BEGIN GIVEN RECORDS

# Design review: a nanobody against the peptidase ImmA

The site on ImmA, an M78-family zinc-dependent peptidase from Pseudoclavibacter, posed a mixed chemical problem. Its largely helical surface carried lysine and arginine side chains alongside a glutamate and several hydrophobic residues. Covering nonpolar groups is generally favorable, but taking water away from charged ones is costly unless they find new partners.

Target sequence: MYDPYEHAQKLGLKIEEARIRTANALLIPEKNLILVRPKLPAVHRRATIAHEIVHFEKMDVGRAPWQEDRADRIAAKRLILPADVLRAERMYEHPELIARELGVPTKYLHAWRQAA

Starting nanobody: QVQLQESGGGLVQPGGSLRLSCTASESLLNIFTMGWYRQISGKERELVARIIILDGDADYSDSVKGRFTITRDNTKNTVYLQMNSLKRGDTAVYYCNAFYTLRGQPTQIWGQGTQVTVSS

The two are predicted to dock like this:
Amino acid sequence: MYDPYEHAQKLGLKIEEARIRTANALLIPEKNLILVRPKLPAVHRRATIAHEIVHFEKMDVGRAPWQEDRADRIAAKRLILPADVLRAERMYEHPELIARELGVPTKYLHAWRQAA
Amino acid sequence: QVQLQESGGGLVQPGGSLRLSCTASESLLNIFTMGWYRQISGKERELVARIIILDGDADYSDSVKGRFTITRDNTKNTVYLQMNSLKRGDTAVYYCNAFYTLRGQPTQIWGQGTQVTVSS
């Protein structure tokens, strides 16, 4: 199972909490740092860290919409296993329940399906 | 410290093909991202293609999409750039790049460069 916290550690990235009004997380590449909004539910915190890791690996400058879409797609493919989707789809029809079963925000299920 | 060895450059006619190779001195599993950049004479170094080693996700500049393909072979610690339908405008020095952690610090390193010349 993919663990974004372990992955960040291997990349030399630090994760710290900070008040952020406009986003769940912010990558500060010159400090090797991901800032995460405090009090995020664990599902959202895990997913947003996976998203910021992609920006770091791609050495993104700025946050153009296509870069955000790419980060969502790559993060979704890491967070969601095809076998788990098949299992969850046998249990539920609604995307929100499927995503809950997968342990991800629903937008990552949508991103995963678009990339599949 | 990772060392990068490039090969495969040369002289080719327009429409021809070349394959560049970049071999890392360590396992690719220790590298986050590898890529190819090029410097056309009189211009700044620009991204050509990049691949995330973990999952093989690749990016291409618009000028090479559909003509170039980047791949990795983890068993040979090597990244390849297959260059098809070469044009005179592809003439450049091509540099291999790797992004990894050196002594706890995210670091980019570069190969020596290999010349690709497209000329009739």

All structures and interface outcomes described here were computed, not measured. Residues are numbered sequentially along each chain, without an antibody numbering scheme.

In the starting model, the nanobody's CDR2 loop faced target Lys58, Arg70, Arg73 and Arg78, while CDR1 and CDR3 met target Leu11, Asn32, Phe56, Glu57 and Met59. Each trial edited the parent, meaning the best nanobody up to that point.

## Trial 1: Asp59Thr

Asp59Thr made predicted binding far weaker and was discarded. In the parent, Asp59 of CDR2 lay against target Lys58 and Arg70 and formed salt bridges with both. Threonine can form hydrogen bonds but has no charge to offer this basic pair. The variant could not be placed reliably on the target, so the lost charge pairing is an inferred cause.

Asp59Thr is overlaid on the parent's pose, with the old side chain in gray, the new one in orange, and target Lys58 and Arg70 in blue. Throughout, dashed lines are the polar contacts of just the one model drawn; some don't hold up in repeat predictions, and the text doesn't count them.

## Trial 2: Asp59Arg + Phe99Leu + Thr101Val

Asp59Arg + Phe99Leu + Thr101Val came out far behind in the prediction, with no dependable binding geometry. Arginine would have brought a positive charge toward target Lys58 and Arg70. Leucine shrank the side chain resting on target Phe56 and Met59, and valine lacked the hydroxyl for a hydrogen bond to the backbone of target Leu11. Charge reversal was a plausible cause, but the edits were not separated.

END GIVEN RECORDS

EXERCISE REQUIREMENTS: Filter the entries down to the lines holding the string "QVQLQESGGGLVQPGGSLRLSCTASESLLNIFTMGWYRQISGKERELVARIIILDGDADYSDSVKGRFTITRDNTKNTVYLQMNSLKRGDTAVYYCNAFYTLRGQPTQIWGQGTQVTVSS". Copy each of those lines.

YOUR SOLUTION:
Starting nanobody: QVQLQESGGGLVQPGGSLRLSCTASESLLNIFTMGWYRQISGKERELVARIIILDGDADYSDSVKGRFTITRDNTKNTVYLQMNSLKRGDTAVYYCNAFYTLRGQPTQIWGQGTQVTVSS
Amino acid sequence: QVQLQESGGGLVQPGGSLRLSCTASESLLNIFTMGWYRQISGKERELVARIIILDGDADYSDSVKGRFTITRDNTKNTVYLQMNSLKRGDTAVYYCNAFYTLRGQPTQIWGQGTQVTVSS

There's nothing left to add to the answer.